El centro de datos de Meta en Cheyenne fue anunciado por la compañía en julio de 2024 como un campus de 715,000 pies cuadrados y una inversión superior a 800 millones de dólares. Meta dijo entonces que, una vez completado, el sitio estaría optimizado para cargas de trabajo de inteligencia artificial y formaría parte de su infraestructura global.

En su propia página de centros de datos en Estados Unidos, Meta registra el proyecto de Cheyenne como una inversión de más de 800 millones de dólares, con inicio de construcción en 2024, más de 1,000 trabajadores de construcción en el punto máximo y cerca de 100 empleos operativos una vez terminado.

La empresa ha sostenido que el incidente no afectó el agua potable pública. En declaraciones recogidas por The Guardian, un portavoz de Meta dijo que, cuando BOPU informó del hallazgo de una sustancia en las aguas residuales de la ciudad, Fortis dejó de descargar aguas residuales industriales y comenzó a transportarlas fuera del sitio. La compañía también afirmó que pruebas independientes encargadas por Fortis no encontraron rastros de la sustancia.

La respuesta de Cheyenne fue más amplia que el caso individual. BOPU suspendió la aceptación de descargas industriales asociadas con operaciones de fill and flush y sistemas de enfriamiento de circuito cerrado de centros de datos hasta nuevo aviso.
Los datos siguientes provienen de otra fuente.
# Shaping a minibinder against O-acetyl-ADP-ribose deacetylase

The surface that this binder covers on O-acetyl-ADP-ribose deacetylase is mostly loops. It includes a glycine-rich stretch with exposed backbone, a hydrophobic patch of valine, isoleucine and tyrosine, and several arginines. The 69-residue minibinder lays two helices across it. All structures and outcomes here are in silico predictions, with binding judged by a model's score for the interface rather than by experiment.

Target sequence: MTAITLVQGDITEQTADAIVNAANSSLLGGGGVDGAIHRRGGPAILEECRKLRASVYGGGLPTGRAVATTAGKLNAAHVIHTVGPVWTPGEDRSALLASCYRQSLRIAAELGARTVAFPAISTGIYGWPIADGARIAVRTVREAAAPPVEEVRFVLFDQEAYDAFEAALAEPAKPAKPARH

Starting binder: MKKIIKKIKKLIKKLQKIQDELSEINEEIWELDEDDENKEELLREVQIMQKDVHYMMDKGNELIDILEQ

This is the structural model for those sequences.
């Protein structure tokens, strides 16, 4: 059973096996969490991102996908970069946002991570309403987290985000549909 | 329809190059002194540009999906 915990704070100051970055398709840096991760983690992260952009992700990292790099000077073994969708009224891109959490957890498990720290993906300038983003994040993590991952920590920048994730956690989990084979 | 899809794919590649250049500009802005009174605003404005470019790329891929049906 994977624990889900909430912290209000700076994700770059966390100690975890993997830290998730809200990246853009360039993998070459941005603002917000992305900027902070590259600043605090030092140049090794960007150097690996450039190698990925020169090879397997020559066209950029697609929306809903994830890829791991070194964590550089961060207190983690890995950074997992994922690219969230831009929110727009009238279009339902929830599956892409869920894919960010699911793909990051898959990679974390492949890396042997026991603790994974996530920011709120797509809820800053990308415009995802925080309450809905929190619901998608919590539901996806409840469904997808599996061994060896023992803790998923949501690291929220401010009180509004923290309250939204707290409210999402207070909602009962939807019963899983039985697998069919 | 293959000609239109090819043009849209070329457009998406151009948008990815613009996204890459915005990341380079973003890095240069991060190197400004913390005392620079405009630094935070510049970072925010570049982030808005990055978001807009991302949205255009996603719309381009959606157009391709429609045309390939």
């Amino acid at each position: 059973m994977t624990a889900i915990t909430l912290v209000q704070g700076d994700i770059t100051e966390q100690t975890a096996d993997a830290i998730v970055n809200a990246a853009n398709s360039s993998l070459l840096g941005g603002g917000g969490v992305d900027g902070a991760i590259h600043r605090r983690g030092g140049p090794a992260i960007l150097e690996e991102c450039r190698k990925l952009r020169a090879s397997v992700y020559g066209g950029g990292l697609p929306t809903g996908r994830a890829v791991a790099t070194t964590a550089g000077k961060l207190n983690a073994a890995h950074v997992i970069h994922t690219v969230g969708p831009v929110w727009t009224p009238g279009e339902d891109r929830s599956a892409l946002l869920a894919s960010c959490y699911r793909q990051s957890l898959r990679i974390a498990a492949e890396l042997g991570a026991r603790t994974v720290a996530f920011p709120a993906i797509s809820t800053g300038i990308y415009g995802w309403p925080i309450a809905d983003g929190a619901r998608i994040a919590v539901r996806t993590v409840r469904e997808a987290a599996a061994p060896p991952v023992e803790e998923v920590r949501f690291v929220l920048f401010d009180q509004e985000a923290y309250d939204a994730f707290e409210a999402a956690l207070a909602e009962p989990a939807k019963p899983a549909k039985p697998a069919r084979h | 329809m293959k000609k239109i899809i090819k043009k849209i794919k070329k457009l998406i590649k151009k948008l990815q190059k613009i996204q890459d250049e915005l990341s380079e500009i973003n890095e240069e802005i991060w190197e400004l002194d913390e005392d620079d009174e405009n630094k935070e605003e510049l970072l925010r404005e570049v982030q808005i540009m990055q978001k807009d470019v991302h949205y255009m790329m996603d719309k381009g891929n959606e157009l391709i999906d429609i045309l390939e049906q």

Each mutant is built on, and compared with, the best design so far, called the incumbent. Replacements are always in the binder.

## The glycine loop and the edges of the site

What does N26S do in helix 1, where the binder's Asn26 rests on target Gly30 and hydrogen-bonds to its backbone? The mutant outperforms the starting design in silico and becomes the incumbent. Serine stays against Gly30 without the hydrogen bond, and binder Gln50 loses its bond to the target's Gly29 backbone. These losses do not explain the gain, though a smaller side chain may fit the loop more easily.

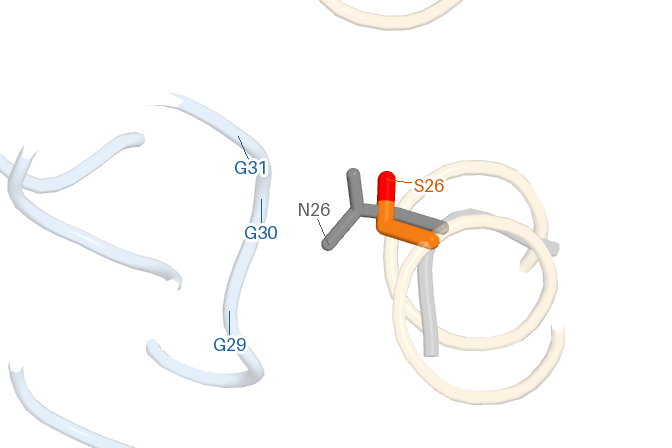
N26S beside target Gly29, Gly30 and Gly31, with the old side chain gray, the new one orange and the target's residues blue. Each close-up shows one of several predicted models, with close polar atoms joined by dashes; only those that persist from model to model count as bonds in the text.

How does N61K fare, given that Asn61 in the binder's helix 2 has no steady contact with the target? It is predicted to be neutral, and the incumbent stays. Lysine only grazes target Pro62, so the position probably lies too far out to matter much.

En el aviso de incumplimiento citado por medios locales, la autoridad indicó que el contaminante interfirió con las instalaciones de recuperación de agua de la ciudad y provocó pass through, un término regulatorio usado cuando un contaminante atraviesa el sistema de tratamiento en condiciones que pueden afectar el cumplimiento o el funcionamiento de la planta.

El caso abre una pregunta más grande para las ciudades que reciben infraestructura de inteligencia artificial. Los centros de datos suelen presentarse como proyectos de inversión, empleo e innovación, pero su operación y construcción dependen de sistemas físicos muy concretos: energía, agua, alcantarillado, permisos industriales, carreteras, suelo y capacidad municipal para vigilar descargas. En Cheyenne, una fase técnica de construcción terminó convirtiéndose en un problema de saneamiento público.

La lección no es que todos los centros de datos contaminen de la misma forma, ni que el agua potable de Cheyenne haya sido afectada. La lectura más precisa es que la expansión de infraestructura para IA está empujando a gobiernos locales a revisar reglas diseñadas para otro tipo de actividad industrial. Cuando los modelos de inteligencia artificial requieren instalaciones cada vez más grandes, sus impactos también dejan de ser abstractos: pasan por tuberías, plantas de tratamiento y sistemas de riego municipales.